We definitely intend to do that... vote weight is merely one potential prong of our attack. ;)
Once we get the basic features in place this is something we also intend to crowdsource for ideas and feedback before we implement as well. So stay tuned, interesting things are in store.
I am tuned.
(Splitting here to avoid needing large quote blocks)
A gulf in the number of votes between two posts is still very expressive. Not using negative numbers doesn't really change that so much as it moves the 0 point on the vote number line to the right. "more agreement" and "less agreement" does not to me seem very different from "agree" and "disagree" when applied to larger scales. I think peer pressure remains intact any time those numbers are exposed, is what I mean.
I agree, but we also plan on experimenting with different comment sorts to account for this issue, amongst others. E.g. Activity sort, where the sort is based on the the vote # + some factor of volume of activity in the threads below the parent comment. Those ideas are only in their nascent stages though and we recognize some potential problems with them (e.g. flamewars having more visibility than well sourced, thoughtful comments) but we hope to be able to overcome them through other mechanisms like group policy, enforcement of standards, etc.
Another thing to consider is that not all votes will be equal on ~. Users with high trust in a community (trust earned through active engagement with and proposing approved mod actions in the community) will have significantly more weight behind their votes within that community than outsiders to that community. We are also playing around with the idea of a "supervote" where each trusted user gets a limited amount per day/week to use when they feel a comment/post has not received the attention it deserves and their supervote will act as a vote multiplier. These weights can also scale when traffic spikes to counteract brigading and also allow new waves of users to get acclimatized to a group's rules and culture before they can have a negative effect on it.

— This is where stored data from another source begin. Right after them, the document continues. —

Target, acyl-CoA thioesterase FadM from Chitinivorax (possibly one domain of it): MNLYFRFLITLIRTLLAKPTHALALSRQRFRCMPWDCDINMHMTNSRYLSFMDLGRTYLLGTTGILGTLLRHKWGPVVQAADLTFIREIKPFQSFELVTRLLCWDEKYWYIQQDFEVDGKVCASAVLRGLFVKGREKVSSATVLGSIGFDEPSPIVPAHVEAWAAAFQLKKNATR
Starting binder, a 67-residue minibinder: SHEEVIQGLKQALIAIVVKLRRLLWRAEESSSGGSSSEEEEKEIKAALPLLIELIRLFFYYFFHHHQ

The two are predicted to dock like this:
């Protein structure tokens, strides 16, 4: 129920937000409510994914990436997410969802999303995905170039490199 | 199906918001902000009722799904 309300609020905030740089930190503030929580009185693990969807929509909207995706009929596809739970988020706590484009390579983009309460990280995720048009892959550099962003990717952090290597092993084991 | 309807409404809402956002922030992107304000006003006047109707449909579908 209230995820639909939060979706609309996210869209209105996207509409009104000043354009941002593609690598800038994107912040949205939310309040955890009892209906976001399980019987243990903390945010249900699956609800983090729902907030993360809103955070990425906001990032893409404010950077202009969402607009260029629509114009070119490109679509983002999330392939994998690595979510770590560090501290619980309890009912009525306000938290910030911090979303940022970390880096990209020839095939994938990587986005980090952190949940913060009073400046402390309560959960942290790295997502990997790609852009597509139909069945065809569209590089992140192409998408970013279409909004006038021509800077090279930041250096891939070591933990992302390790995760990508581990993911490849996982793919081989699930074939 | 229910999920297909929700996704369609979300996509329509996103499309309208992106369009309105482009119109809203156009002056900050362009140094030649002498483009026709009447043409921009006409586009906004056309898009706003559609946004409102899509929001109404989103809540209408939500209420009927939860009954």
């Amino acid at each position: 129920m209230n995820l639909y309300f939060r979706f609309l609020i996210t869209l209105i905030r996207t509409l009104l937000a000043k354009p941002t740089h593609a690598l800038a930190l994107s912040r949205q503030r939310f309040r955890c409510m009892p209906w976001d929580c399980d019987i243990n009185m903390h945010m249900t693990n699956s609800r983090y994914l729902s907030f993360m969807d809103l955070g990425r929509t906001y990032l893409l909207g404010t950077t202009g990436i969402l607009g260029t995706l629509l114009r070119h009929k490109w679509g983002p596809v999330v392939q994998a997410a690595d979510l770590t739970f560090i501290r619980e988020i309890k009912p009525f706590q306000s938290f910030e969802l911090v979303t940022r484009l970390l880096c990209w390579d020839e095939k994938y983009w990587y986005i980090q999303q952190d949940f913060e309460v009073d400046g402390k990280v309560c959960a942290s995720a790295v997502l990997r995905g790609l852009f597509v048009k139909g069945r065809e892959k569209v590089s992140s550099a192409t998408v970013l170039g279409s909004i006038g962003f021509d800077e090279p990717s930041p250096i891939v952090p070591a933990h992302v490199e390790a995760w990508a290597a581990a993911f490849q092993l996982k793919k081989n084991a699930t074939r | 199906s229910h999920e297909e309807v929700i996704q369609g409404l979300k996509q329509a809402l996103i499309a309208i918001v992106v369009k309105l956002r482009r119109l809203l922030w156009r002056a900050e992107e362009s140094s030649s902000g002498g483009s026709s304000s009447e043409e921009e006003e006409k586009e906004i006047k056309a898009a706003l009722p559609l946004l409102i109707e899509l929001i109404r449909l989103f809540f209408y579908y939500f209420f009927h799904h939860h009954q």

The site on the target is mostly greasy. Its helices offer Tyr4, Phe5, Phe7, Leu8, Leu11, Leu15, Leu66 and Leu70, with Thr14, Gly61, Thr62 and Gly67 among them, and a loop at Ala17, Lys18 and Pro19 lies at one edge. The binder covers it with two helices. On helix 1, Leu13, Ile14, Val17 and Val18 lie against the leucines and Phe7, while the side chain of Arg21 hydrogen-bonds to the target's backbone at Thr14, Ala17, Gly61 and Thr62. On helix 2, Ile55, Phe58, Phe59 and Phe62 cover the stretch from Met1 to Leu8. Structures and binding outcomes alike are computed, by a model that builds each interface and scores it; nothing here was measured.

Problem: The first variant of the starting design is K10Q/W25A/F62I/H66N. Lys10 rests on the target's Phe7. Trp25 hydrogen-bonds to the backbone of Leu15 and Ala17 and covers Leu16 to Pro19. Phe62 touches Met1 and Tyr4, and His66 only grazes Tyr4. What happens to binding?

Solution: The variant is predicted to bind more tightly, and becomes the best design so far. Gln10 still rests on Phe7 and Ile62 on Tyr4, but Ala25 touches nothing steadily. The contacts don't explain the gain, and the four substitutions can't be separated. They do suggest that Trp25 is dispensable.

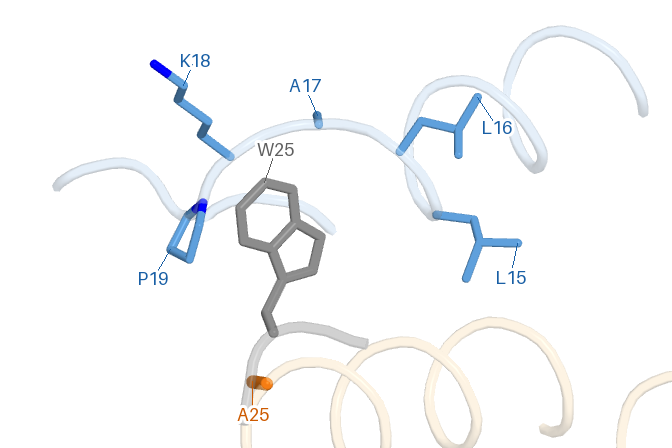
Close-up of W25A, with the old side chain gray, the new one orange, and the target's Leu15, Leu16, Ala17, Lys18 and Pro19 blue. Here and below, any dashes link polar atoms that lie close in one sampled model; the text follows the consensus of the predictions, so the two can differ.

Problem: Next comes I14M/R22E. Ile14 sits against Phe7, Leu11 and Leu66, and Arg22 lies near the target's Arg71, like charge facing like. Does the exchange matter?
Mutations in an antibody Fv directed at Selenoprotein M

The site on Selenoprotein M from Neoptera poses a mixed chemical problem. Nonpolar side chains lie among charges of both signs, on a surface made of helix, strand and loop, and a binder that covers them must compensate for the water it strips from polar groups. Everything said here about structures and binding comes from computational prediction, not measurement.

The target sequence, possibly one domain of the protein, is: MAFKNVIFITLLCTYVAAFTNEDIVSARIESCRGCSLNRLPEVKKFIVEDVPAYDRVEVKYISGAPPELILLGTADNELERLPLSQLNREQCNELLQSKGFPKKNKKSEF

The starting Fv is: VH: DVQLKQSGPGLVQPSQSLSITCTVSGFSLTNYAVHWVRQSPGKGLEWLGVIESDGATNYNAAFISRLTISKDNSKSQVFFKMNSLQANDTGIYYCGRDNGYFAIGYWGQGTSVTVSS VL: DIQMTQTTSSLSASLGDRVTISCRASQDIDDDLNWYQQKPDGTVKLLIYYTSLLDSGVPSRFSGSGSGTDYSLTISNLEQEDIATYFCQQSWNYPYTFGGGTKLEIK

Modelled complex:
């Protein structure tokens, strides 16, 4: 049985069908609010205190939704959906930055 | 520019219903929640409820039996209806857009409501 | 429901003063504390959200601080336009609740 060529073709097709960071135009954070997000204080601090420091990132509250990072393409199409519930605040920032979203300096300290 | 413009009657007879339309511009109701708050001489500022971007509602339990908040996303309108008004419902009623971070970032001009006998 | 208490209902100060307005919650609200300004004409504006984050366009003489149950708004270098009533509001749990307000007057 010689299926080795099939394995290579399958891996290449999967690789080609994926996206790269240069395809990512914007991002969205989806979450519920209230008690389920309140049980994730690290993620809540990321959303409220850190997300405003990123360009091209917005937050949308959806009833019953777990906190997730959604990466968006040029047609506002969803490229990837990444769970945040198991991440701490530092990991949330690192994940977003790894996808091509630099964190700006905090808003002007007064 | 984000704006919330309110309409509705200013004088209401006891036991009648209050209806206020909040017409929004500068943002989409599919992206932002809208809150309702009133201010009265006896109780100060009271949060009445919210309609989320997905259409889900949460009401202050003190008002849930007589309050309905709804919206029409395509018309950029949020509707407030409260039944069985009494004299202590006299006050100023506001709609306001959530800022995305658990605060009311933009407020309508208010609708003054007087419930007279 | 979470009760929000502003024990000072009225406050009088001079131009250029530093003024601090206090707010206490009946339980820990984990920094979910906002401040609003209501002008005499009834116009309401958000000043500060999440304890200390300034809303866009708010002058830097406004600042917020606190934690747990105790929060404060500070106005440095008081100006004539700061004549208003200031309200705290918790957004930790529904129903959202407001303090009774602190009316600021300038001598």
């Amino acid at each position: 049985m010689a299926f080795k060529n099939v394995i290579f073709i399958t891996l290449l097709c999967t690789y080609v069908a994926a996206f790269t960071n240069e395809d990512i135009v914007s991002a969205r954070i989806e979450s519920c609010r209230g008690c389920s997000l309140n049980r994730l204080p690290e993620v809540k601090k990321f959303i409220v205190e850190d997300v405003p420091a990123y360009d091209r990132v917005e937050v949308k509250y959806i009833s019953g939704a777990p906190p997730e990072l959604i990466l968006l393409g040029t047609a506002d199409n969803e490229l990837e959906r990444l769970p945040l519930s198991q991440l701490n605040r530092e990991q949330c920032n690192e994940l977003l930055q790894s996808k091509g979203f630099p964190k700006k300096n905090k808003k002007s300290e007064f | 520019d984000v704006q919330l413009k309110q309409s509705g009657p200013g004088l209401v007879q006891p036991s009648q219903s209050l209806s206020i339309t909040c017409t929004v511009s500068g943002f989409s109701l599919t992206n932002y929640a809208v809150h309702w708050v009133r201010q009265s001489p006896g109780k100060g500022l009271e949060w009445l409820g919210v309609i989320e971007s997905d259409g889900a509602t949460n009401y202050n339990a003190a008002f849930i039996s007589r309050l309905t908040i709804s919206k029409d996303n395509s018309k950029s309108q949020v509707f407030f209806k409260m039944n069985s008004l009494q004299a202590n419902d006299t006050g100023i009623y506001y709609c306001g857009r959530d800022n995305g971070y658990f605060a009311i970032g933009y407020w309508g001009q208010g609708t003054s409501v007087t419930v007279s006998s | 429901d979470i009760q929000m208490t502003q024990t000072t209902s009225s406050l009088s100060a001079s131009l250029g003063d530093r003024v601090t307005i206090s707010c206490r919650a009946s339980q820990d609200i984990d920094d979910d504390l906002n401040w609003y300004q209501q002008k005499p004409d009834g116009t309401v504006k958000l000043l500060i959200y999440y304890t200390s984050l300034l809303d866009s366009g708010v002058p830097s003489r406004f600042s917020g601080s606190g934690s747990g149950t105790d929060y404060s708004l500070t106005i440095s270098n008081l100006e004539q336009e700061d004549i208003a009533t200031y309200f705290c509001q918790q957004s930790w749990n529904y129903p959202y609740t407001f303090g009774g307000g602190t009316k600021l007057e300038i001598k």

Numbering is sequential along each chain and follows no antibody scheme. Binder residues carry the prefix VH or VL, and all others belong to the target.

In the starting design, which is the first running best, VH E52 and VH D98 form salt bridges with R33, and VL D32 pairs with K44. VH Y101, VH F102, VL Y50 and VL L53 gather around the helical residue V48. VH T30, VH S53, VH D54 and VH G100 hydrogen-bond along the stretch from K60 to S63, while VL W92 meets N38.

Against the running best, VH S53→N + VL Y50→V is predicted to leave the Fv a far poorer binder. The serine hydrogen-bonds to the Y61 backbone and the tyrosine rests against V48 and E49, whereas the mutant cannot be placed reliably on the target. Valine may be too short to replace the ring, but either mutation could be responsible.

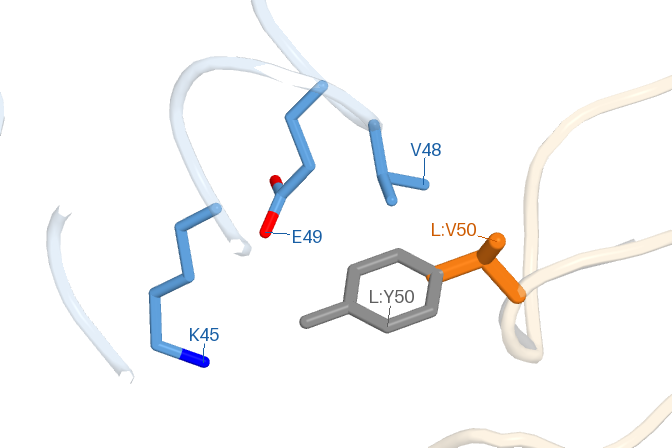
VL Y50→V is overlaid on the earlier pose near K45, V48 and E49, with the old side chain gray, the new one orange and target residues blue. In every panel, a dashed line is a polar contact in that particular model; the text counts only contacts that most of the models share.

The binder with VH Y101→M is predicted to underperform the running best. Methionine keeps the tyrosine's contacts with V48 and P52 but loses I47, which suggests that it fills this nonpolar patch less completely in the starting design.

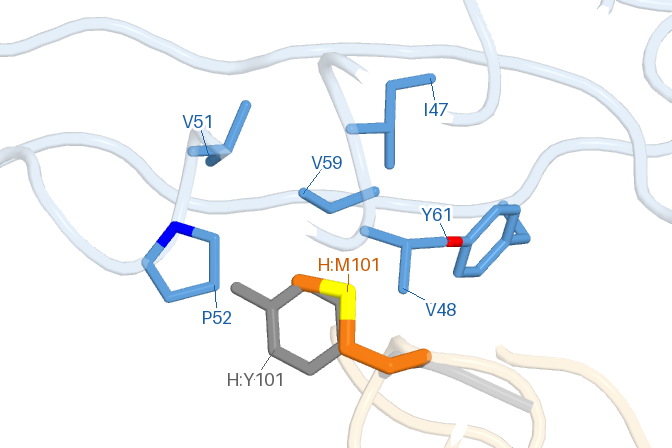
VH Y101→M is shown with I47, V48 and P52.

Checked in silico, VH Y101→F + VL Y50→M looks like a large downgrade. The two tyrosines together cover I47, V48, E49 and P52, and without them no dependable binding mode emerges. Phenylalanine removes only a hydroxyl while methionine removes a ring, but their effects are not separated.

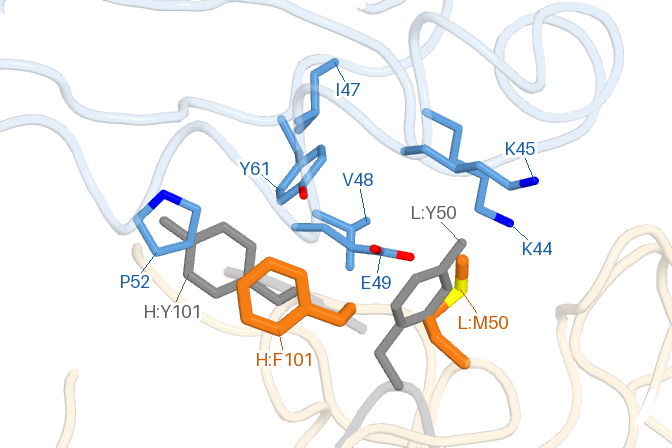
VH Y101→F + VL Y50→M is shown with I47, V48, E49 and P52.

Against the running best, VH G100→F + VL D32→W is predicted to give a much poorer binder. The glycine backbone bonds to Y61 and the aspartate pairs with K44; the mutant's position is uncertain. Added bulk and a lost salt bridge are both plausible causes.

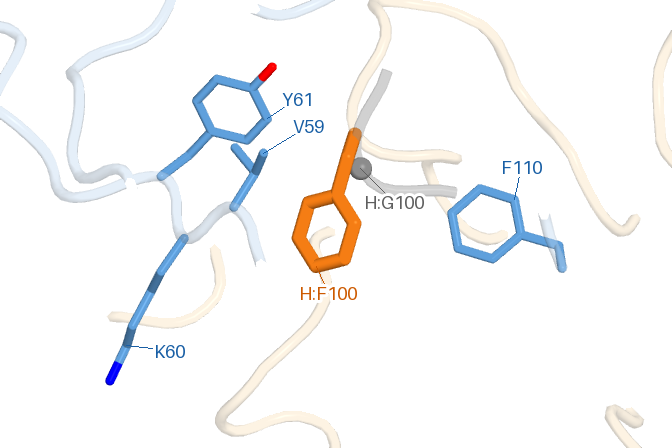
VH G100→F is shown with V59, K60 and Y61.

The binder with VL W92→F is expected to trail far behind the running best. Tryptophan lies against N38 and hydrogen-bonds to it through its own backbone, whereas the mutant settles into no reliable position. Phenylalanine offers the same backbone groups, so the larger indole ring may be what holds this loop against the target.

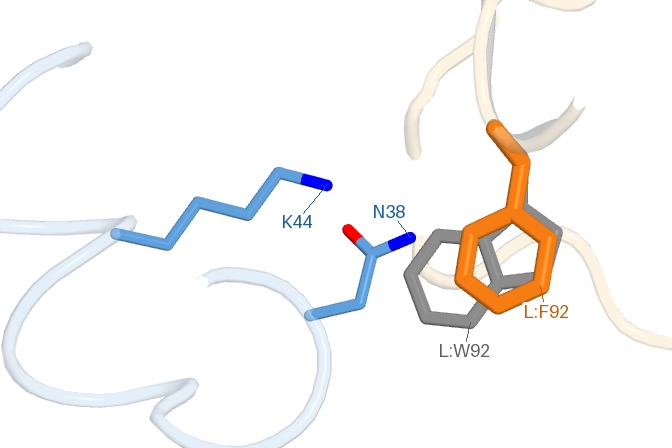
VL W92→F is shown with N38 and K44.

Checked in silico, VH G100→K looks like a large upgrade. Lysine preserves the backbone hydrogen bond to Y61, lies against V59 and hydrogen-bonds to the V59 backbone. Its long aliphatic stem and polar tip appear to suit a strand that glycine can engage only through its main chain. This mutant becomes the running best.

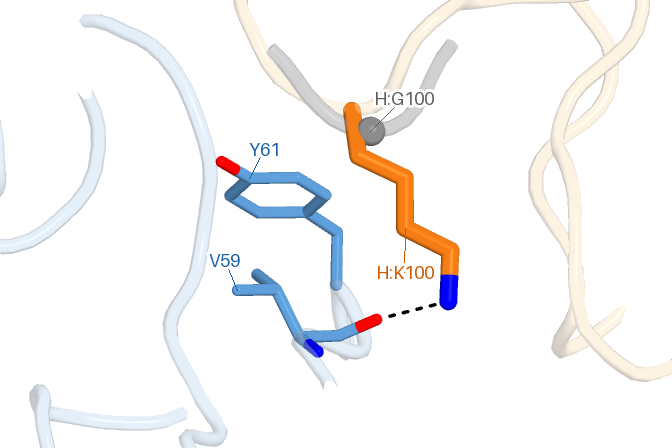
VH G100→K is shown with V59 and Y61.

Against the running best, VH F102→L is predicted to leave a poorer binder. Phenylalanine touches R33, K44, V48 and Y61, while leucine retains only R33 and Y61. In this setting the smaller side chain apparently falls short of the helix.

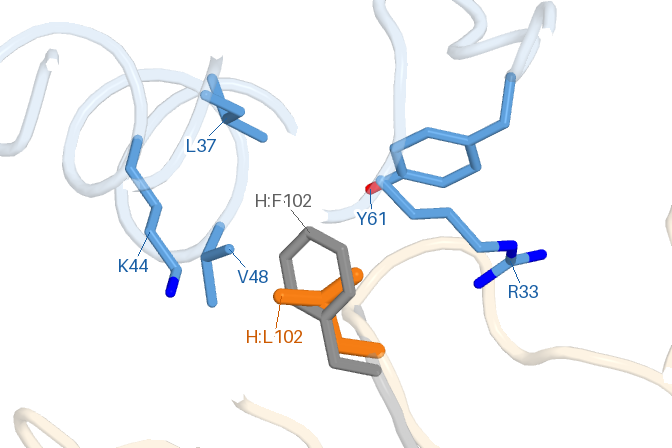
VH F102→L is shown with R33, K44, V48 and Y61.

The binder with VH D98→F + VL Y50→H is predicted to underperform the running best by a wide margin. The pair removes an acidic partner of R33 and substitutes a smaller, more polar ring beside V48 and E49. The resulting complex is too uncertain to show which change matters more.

Again, all these ideas are potentially problematic but with our intention to have accountability for actions a fundamental part of the site, we think we can potentially overcome them as well. We shall see. :)
How does tilde intend to solve the mirror communities effect that is now a Reddit staple? Things like /r/myAwesomeSub vs /r/trueMyAwesomeSub vs /r/realMyAwesomeSub where groups of mods/users diverge on their opinions of what myAwesomeSub should contain, or allow?
Because the current admin-created tildes with hierarchy doesn't allow for any recourse if you don't agree with how strict or loose constraints are for a particular group - not that the true-sub splits are anything to aspire to.
I don't think those splits usually go very well, and ideally we won't need them. It's very rare for two (or more) working communities to come out of them, you usually end up with one or the other staying as the "real" subreddit, so it wasn't really a split that was needed - just different moderation.
If the trust system idea works well, we won't really have "ownership" of groups, and it should be a pretty large pool of good/trusted users that have the ability to influence a group's direction, instead of a small set of users having complete control. That should make it much more difficult for things to end up in a state where the group is being run differently from what most of the community actually seems to want.